Find the line that contains "Engineer: Does anything"; please output it and each line after it, exactly as shown, up to the end of the entries below, skipping pictures.

** Dataset excerpts follows **

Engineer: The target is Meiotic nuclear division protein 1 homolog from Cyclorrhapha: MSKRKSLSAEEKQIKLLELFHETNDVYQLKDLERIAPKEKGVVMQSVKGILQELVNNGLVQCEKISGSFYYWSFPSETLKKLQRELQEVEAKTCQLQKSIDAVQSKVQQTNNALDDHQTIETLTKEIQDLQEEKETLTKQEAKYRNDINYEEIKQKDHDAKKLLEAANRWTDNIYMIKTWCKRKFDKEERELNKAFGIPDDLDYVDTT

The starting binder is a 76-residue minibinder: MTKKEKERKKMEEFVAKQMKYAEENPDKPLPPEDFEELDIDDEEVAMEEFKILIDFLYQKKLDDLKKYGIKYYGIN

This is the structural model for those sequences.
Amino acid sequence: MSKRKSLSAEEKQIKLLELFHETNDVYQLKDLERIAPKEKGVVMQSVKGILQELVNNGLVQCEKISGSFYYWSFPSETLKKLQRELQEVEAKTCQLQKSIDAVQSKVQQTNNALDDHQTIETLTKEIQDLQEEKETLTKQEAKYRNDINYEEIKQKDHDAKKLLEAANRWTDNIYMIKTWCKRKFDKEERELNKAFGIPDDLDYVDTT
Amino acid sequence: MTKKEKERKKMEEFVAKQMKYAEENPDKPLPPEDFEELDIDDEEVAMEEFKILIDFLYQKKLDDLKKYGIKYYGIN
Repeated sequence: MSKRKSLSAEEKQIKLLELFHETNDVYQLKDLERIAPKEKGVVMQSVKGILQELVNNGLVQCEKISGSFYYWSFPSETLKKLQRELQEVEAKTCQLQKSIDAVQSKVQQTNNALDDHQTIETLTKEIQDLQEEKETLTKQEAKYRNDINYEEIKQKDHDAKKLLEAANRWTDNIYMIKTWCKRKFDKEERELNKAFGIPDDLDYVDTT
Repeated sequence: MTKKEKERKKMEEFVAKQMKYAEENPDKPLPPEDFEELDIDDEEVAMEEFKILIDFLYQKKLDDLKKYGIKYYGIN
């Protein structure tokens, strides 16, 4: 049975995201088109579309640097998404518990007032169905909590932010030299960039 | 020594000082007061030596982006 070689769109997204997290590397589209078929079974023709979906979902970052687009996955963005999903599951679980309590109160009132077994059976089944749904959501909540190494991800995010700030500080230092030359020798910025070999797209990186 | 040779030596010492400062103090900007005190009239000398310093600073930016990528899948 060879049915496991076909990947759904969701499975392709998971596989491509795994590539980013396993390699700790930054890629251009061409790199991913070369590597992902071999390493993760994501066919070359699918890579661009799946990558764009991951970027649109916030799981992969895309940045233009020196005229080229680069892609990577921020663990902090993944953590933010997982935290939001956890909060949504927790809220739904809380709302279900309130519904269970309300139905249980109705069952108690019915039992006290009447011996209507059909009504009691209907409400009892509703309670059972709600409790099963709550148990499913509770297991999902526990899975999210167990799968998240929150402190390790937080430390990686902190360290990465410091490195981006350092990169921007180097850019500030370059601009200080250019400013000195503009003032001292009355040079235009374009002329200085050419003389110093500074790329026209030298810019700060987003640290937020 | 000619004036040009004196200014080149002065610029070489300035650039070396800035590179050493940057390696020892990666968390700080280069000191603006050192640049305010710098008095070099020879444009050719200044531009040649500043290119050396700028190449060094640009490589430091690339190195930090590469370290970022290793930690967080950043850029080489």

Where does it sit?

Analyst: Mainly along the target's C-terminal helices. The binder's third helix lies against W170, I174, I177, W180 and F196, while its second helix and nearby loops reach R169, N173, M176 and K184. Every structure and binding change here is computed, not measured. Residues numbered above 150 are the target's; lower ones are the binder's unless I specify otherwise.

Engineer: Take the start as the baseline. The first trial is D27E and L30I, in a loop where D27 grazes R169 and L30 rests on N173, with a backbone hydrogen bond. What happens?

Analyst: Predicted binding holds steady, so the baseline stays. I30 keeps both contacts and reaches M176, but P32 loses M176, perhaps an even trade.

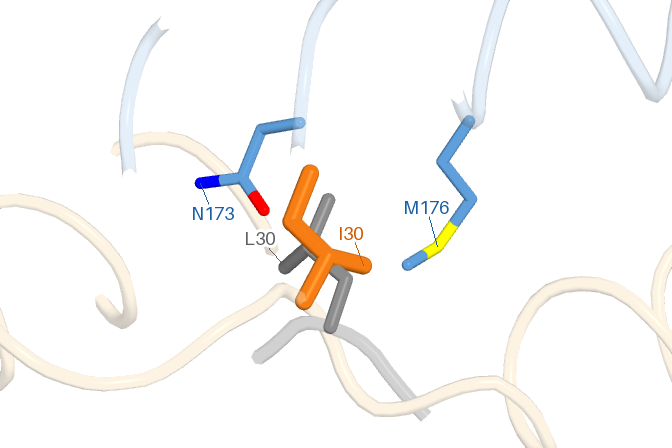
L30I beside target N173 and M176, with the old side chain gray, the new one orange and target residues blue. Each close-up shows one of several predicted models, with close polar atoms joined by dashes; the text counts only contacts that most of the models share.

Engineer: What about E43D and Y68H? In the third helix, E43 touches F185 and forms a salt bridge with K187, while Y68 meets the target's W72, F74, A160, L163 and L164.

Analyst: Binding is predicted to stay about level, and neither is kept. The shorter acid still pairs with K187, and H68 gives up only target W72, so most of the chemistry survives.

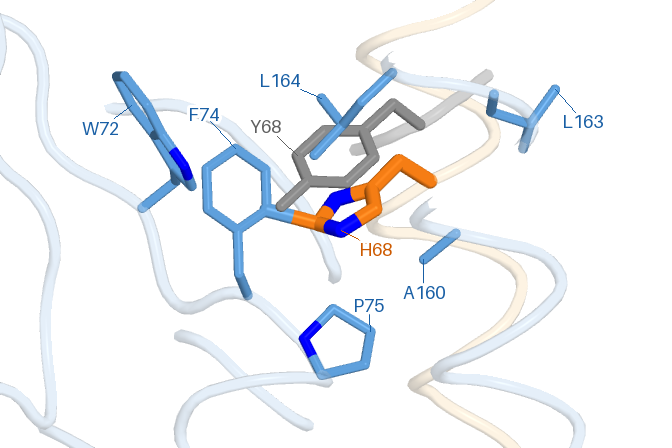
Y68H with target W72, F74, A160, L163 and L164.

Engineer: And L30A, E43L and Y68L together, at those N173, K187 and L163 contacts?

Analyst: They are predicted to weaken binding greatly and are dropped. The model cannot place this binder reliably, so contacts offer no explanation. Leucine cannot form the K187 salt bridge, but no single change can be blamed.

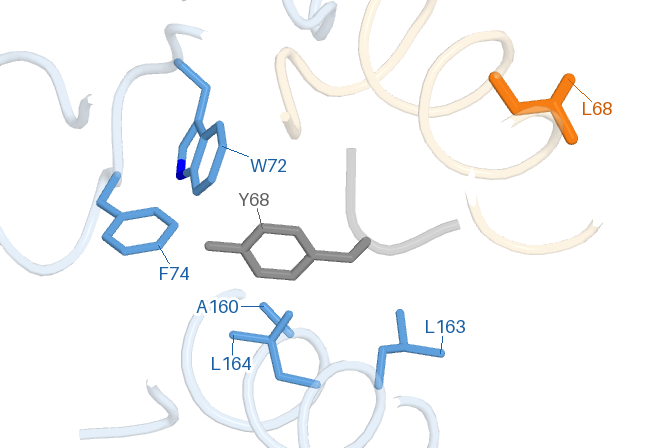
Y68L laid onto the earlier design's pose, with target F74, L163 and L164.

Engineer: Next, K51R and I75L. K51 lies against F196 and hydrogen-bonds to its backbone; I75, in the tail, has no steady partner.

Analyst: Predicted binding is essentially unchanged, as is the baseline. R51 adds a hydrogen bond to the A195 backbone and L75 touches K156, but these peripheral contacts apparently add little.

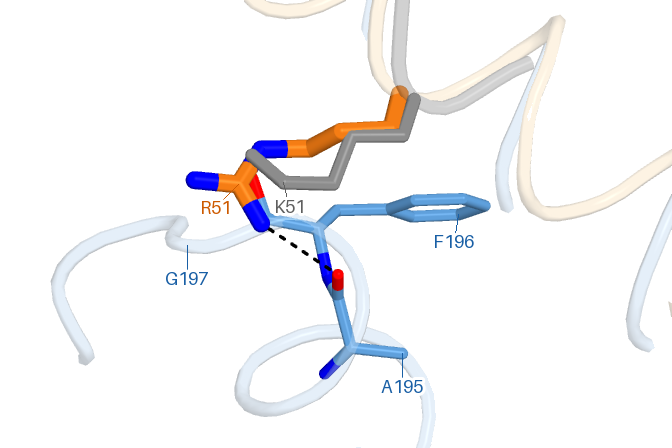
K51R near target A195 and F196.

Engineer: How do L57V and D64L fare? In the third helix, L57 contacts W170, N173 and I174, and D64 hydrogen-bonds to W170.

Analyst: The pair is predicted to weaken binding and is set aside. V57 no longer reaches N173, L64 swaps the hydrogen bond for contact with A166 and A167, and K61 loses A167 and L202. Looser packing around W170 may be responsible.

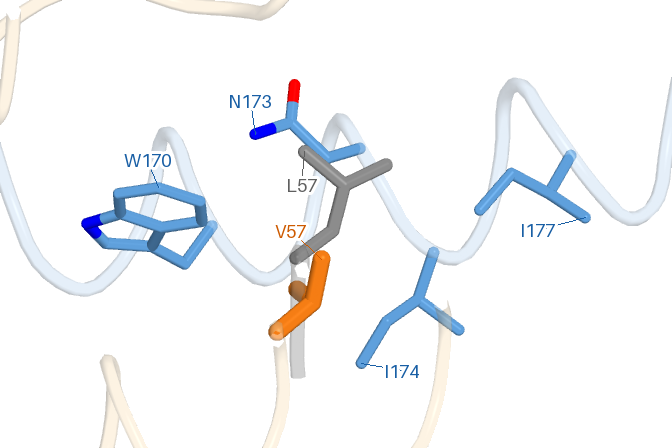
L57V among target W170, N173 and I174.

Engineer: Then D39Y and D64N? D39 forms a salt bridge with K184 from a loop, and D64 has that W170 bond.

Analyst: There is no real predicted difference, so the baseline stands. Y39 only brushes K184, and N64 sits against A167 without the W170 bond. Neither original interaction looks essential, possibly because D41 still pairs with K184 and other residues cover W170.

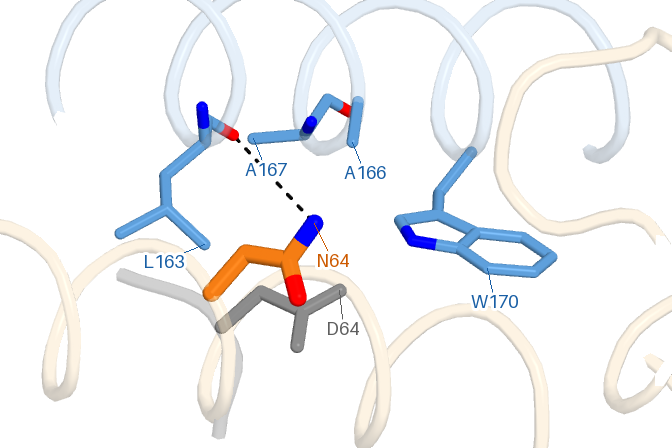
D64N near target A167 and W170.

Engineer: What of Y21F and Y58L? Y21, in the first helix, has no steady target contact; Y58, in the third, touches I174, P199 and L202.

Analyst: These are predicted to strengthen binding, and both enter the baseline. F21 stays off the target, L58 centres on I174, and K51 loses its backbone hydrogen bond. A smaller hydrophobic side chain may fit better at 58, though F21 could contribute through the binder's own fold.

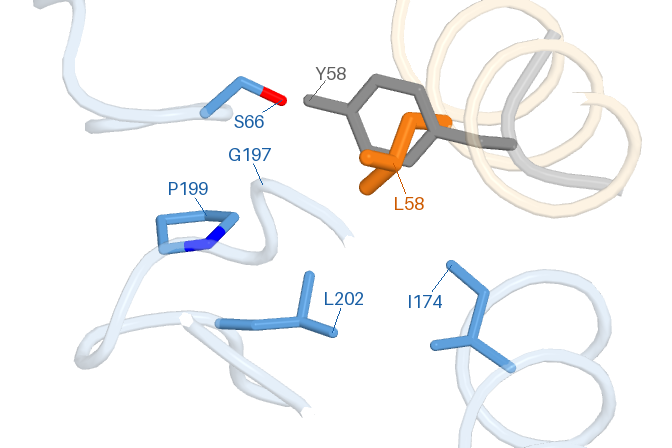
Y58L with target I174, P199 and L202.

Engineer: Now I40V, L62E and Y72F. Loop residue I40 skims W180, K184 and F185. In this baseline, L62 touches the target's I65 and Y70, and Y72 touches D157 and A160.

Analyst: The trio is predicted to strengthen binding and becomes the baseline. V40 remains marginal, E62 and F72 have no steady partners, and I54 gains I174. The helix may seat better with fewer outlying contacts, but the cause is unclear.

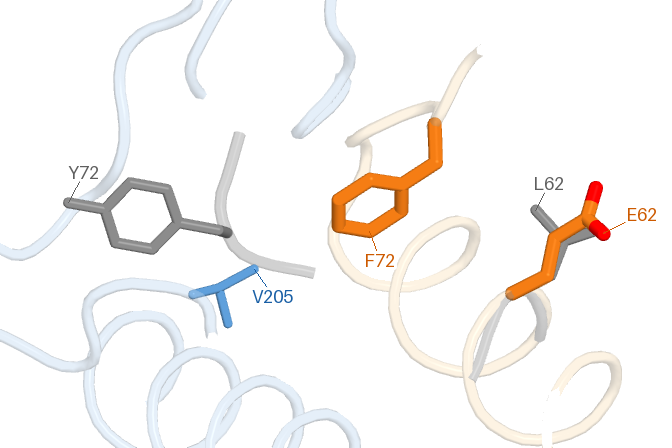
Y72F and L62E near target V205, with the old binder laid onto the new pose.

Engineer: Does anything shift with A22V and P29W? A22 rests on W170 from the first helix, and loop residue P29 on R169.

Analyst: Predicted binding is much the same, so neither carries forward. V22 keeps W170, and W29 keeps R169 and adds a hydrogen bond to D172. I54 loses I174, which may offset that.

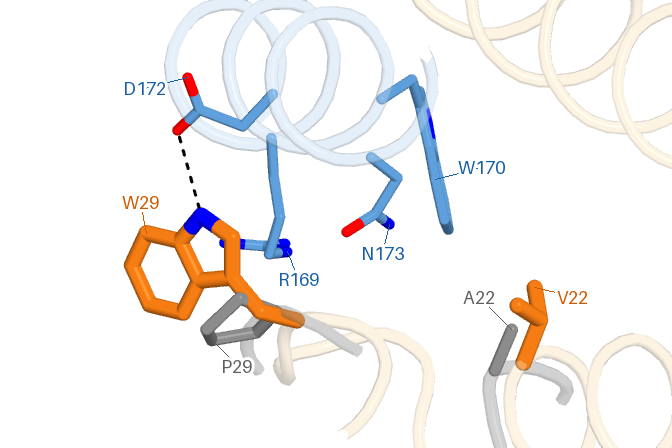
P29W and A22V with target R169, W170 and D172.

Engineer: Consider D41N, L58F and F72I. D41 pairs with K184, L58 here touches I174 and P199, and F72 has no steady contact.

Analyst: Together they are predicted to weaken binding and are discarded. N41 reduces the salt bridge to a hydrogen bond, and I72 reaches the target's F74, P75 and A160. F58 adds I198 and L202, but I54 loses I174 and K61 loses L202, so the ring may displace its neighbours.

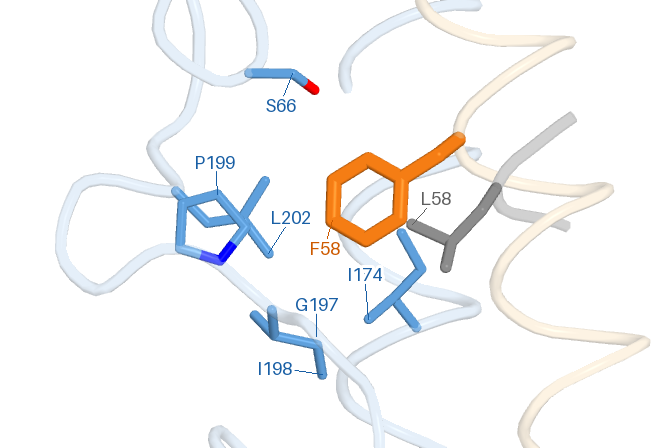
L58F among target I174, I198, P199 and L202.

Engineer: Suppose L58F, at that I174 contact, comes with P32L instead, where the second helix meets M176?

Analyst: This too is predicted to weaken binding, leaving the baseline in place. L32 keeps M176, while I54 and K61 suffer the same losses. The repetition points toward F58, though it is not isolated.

** End of Dataset excerpts **

Reply ->
Engineer: Does anything shift with A22V and P29W? A22 rests on W170 from the first helix, and loop residue P29 on R169.

Analyst: Predicted binding is much the same, so neither carries forward. V22 keeps W170, and W29 keeps R169 and adds a hydrogen bond to D172. I54 loses I174, which may offset that.

P29W and A22V with target R169, W170 and D172.

Engineer: Consider D41N, L58F and F72I. D41 pairs with K184, L58 here touches I174 and P199, and F72 has no steady contact.

Analyst: Together they are predicted to weaken binding and are discarded. N41 reduces the salt bridge to a hydrogen bond, and I72 reaches the target's F74, P75 and A160. F58 adds I198 and L202, but I54 loses I174 and K61 loses L202, so the ring may displace its neighbours.

L58F among target I174, I198, P199 and L202.

Engineer: Suppose L58F, at that I174 contact, comes with P32L instead, where the second helix meets M176?

Analyst: This too is predicted to weaken binding, leaving the baseline in place. L32 keeps M176, while I54 and K61 suffer the same losses. The repetition points toward F58, though it is not isolated.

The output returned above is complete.